There is no question that during our history, “promotion of Christian missions at home and abroad” has pulled the train of Southern Baptist support for all “benevolent enterprises.” Now rhetorical momentum is building that would define “Christian missions at home and abroad” as church planting and international missions alone, implying that a dollar spent for any other purpose is a dollar denied to Kingdom purposes.
An ugly ancillary to such opinion is that denominational ministers and other staff somehow are leeches sucking the missions blood from the cooperative effort of our churches. Or, that state conventions are a millstone around the neck of missions, hoarding the oxygen “real missions” so desperately needs.
It is valid, vital and timely for the Convention to review its priorities. Any ocean liner crossing the seas conducting its business picks up barnacles that slow it down.
If barnacles cling to the Southern Baptist ship, we should willingly scrape them off to increase our speed.
But it is unfair to imply that anything we currently do that is not church planting or international missions is a barnacle. And don’t try to say the Convention was formed exclusively or primarily to plant churches. There is not enough money funding missions overseas. There never has been enough money going overseas. The Foreign Mission Board reports of 1927-28-29 etc. read as if current International Mission Board President Jerry Rankin wrote them for the upcoming meeting in Orlando.
Missionaries identified, vetted and ready to go, and not enough money to send them. I’m not referring to that historical consistency to say, “Don’t worry about it. It’s always been that way.”
But when a problem is "newly discovered" by the next generation, with no reference to the past, successful solutions developed in the past might be ignored. The Cooperative Program is a solution to a vexing problem of societal giving that almost drove the SBC to bankruptcy on more than one occasion. The Cooperative Program is not a problem; it is a solution.
To imply that it is broken is to say your car is broken when it coasts to the side of the road and quits. You used to put 10 gallons of fuel into the car for your trip to the beach.
But you needed some gas for the lawnmower, and edger, and to burn the brush pile.

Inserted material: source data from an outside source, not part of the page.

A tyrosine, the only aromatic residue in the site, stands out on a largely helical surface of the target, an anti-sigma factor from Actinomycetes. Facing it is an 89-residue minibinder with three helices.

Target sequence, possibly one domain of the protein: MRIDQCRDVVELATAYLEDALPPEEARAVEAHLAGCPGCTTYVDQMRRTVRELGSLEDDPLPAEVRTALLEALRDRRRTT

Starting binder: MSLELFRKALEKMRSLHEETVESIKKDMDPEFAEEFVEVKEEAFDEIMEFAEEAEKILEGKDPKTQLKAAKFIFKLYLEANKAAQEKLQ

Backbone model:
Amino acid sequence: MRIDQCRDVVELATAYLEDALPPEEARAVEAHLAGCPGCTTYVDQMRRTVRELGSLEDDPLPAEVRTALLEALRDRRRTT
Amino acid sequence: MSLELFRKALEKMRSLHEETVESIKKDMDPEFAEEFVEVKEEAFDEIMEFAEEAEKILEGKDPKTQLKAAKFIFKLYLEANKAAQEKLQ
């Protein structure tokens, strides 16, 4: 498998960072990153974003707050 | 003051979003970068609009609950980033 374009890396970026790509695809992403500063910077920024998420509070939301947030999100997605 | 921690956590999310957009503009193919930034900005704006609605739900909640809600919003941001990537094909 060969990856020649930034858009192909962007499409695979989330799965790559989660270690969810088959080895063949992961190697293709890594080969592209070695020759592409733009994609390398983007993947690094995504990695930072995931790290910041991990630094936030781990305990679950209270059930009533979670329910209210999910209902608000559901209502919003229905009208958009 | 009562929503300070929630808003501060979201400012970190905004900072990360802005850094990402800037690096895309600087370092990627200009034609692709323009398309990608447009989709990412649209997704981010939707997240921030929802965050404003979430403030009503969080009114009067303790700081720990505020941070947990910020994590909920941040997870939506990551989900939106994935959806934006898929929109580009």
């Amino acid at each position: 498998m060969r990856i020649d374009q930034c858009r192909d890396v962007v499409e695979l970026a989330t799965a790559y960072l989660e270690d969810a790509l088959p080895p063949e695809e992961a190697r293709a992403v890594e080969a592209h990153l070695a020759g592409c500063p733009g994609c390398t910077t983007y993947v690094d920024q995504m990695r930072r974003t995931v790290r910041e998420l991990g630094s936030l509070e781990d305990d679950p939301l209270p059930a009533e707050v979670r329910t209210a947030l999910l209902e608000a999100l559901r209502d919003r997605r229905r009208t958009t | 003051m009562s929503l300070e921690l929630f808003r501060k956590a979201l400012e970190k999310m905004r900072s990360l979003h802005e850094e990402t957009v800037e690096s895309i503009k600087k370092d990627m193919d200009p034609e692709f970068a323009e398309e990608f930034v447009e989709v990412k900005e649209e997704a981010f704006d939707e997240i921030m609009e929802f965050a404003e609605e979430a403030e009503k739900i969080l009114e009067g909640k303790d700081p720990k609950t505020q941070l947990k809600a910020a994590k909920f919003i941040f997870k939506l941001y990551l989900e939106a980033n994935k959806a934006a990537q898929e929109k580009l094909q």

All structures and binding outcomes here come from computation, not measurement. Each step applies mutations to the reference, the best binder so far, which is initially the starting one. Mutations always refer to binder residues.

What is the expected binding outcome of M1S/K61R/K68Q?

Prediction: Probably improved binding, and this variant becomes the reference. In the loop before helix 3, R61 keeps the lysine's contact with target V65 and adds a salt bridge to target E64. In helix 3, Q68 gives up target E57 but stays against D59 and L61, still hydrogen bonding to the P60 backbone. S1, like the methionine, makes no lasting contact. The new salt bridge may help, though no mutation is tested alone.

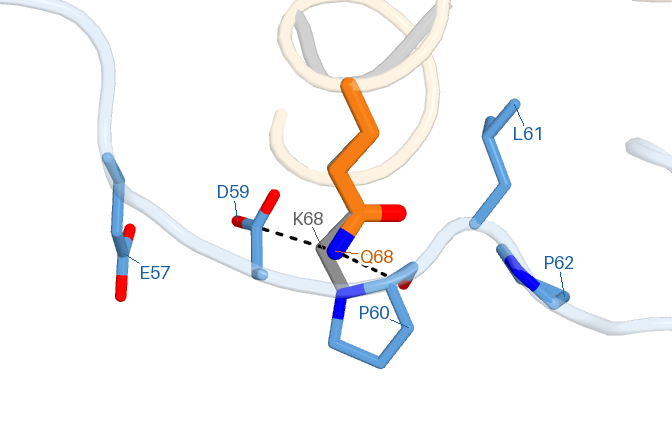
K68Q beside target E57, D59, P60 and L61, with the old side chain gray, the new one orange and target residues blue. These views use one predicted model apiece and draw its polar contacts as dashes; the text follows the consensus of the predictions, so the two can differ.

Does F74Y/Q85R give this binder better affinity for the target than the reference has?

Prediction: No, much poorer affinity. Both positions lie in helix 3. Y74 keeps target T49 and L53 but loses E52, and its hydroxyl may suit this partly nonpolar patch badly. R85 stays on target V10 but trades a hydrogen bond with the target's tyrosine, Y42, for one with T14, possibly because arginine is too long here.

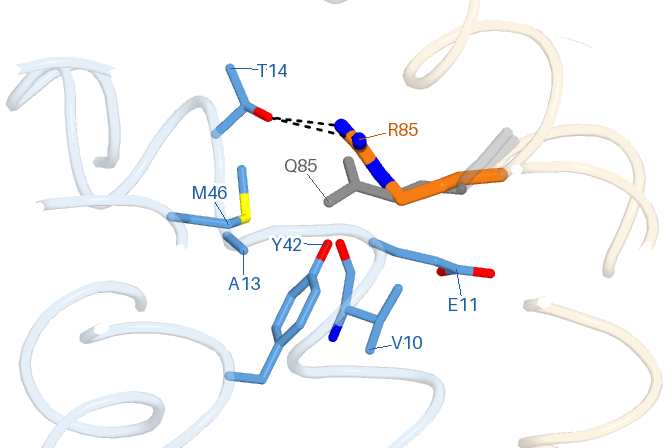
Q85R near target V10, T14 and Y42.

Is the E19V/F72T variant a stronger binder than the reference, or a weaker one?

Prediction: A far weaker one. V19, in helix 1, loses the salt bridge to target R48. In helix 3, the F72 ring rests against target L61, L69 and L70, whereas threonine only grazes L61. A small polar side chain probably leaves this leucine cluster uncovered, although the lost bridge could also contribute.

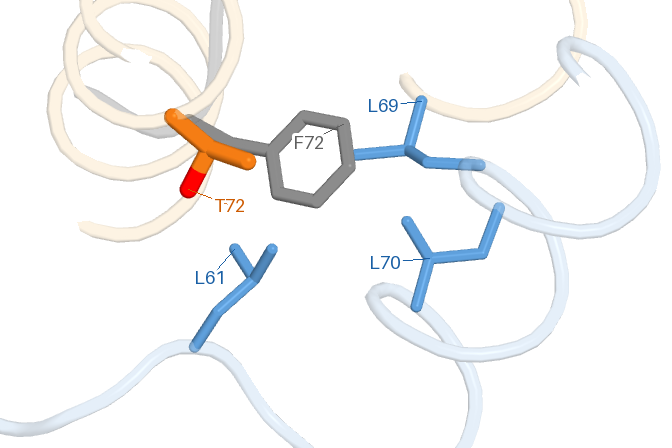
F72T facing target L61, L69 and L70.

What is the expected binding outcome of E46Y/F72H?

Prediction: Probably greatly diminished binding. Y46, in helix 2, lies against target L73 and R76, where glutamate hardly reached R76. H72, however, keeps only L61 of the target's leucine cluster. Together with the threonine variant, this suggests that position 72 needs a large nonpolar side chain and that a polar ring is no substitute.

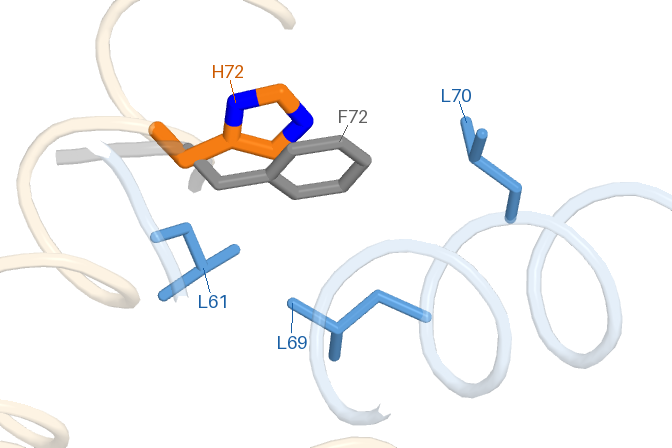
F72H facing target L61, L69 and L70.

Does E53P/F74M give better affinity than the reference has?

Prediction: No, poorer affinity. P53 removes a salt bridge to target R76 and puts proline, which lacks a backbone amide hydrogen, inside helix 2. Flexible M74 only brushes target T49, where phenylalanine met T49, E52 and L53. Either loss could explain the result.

And you used some gas money for a sandwich, so you just put six gallons into the car and now you wonder why it won’t carry you to the beach and back.
Denominational leadership cannot harangue individuals to give more or churches to contribute more of the gifts to missions.
Those are heart issues that if resolved would put everything right.
Akin listed as his first axiom toward a Great Commission resurgence that “We must commit ourselves to the total and absolute Lordship of Jesus Christ in every area of our lives. (Col. 3:16-17, 23-24) If we do not do that, there is no call compelling enough to pull Southern Baptists as a convention of churches toward a Great Commission resurgence.